There was ample talk the Cardinals would sign another quarterback to potentially compete with Colt McCoy for the starting job at the start of the season. He is under contract for 2023 with a base salary of $3.75 million, $2.25 million of which is guaranteed. McCoy counts $5 million against the cap.
Names like Jacoby Brissett, Gardner Minshew, Marcus Mariota and Joshua Dobbs were bandied about. However, all signed with other teams: Brissett with Washington, Minshew with Indianapolis, Mariota with Philadelphia and Dobbs with Cleveland.
The Cardinals then re-signed Blough, who actually showed grit and competitiveness when he had to start last season after being with the team for less than three weeks. He didn’t know he would start in Week 17 against Atlanta until Friday of that week. There will likely be one or two more young arms added for offseason work and training camp, but the signing of Blough fits economically with many of the other additions this offseason.
Overall, there have been 16 backups signed this offseason, 14 to new teams:
Kyle Allen, Texans to Bills: 1 year, $1.23 million, $350,000 guaranteed
Jacoby Brissett, Browns to Dolphins: 1 year, $8 million, $7.5 million guaranteed
Andy Dalton, Saints to Panthers: $2 years, $10 million, $8 million guaranteed
Sam Darnold, Panthers to 49ers: 1 year, $4.5 million, $3.5 million guaranteed
Joshua Dobbs, Titans to Browns: 1 year, terms unknown
Taylor Heinicke, Commanders to Falcons: $2 years, $14 million, $6.32 million guaranteed, $6 million incentives (will compete for starting job)
Case Keenum, Bills to Texans: 2 years, $6.25 million, $4 million guaranteed
Drew Lock, re-signed Seahawks: 1 year, $4 million, $1.75 million guaranteed
Marcus Mariota, Falcons to Eagles: 1 year, $5 million, guarantees unknown
Gardner Minshew, Eagles to Colts: 1 year, $3.5 million, $1.75 million guaranteed
Nick Mullens, re-signed Vikings: 2 years, $4 million, $1.92 m illion guaranteed
Cooper Rush, re-signed Cowboys: 2 years, $5 million $2.75 million guaranteed
Easton Stick, re-signed Chargers: 1 year, $1.8 million, $1.15 million guaranteed
Jarrett Stidham, Raiders to Broncos: 2 years, $10 million, $5 million guaranteed
P.J. Walker, Panthers to Bears: 2 years, $4 million, $3.01 million guaranteed
Mike White, Jets to Dolphins: 2 years, $8 million, $4.5 million guaranteed
Larger contracts were signed by starters Jimmy Garoppolo (49ers to Raiders), Derek Carr (Raiders to Saints), Daniel Jones (re-signed Giants) and Geno Smith (re-signed Seahawks).

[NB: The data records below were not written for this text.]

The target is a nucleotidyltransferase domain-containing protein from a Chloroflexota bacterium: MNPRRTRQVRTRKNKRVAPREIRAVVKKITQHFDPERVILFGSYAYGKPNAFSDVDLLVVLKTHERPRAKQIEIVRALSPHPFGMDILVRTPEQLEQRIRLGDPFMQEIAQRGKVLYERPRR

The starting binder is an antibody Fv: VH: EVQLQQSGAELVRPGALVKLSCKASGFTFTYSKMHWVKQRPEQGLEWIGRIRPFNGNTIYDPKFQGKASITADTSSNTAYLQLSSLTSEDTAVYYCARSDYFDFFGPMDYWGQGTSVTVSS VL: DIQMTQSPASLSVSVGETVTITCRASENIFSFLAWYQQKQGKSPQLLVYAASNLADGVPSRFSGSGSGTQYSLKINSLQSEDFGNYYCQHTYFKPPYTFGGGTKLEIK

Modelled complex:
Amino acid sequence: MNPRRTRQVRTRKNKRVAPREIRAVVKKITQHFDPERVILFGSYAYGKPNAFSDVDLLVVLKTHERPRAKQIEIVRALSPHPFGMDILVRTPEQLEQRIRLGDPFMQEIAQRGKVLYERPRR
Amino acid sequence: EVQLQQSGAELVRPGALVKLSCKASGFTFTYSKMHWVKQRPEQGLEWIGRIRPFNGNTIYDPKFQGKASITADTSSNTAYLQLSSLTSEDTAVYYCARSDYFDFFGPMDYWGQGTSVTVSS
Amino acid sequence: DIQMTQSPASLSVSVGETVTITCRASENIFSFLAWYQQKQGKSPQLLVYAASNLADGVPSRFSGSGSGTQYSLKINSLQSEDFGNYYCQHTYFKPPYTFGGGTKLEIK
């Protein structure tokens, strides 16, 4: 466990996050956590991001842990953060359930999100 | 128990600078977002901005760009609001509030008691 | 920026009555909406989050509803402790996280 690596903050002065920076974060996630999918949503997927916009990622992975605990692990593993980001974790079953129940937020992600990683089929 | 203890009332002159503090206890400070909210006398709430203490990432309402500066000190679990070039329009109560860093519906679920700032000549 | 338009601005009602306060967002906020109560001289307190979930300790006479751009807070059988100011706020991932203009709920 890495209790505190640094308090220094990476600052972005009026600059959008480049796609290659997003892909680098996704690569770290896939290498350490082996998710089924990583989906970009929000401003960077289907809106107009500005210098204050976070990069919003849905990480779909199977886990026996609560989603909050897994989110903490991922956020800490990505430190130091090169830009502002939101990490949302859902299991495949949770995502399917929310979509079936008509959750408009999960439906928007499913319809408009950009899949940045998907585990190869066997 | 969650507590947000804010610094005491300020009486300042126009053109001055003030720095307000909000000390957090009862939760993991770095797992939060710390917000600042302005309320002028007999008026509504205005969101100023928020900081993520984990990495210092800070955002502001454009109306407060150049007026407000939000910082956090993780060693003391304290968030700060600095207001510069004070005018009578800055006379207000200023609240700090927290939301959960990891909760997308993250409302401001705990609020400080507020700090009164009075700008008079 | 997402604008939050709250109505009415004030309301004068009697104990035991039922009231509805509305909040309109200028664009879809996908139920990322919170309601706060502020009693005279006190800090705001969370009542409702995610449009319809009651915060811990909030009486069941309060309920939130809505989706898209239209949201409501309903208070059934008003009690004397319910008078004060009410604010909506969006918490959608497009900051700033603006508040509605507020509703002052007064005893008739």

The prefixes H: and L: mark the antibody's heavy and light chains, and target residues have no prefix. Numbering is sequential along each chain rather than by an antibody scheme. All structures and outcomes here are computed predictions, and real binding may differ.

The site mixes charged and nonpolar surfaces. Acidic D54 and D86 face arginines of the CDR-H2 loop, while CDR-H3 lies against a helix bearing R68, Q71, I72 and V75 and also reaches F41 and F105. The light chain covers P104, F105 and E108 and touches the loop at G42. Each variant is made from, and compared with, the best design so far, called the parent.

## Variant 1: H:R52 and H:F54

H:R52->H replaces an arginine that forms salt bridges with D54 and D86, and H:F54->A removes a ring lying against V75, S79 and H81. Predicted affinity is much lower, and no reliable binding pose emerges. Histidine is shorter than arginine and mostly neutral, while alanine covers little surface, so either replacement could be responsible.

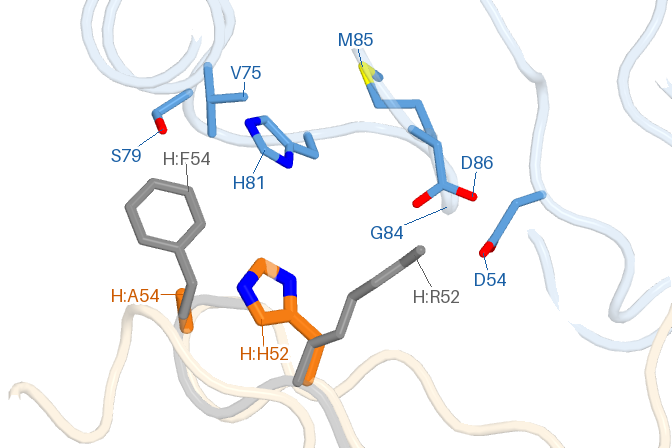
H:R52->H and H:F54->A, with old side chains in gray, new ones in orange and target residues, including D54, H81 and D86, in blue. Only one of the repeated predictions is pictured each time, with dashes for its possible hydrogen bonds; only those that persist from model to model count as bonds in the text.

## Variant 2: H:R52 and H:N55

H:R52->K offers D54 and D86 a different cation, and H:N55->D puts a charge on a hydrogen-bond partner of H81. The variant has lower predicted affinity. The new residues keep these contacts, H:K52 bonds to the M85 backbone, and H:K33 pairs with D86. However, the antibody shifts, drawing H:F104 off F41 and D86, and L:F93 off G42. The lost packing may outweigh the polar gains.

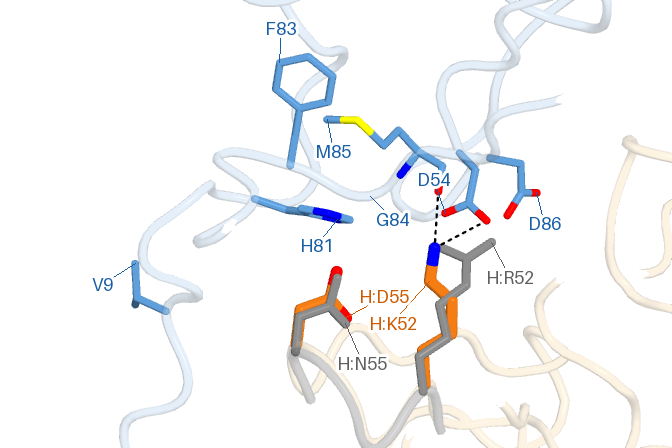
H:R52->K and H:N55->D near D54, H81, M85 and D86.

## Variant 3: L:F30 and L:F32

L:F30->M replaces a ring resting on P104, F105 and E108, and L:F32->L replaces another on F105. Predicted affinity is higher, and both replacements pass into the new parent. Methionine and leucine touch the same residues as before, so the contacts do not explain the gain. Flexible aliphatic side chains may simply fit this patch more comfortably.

Baker Mayfield left for the Rams to the Buccaneers for one year and $4 million guaranteed with $4.5 million available in incentives.
Still available to be signed are Tim Boyle, Teddy Bridgewater, Chase Daniel, Jeff Driskel, Joe Flacco, Blaine Gabbert, Tyler Huntley (RFA Ravens), Josh Johnson, Trace McSorley (Cardinals UFA), Bryce Perkins, Nathan Peterman, Brett Rypien, Trevor Siemian, Nate Sudfeld, Carson Wentz, John Wolford
Bridgewater is the most intriguing name on the list. He played for a guaranteed $4.5 million salary with the Dolphins in 2022 and started two games.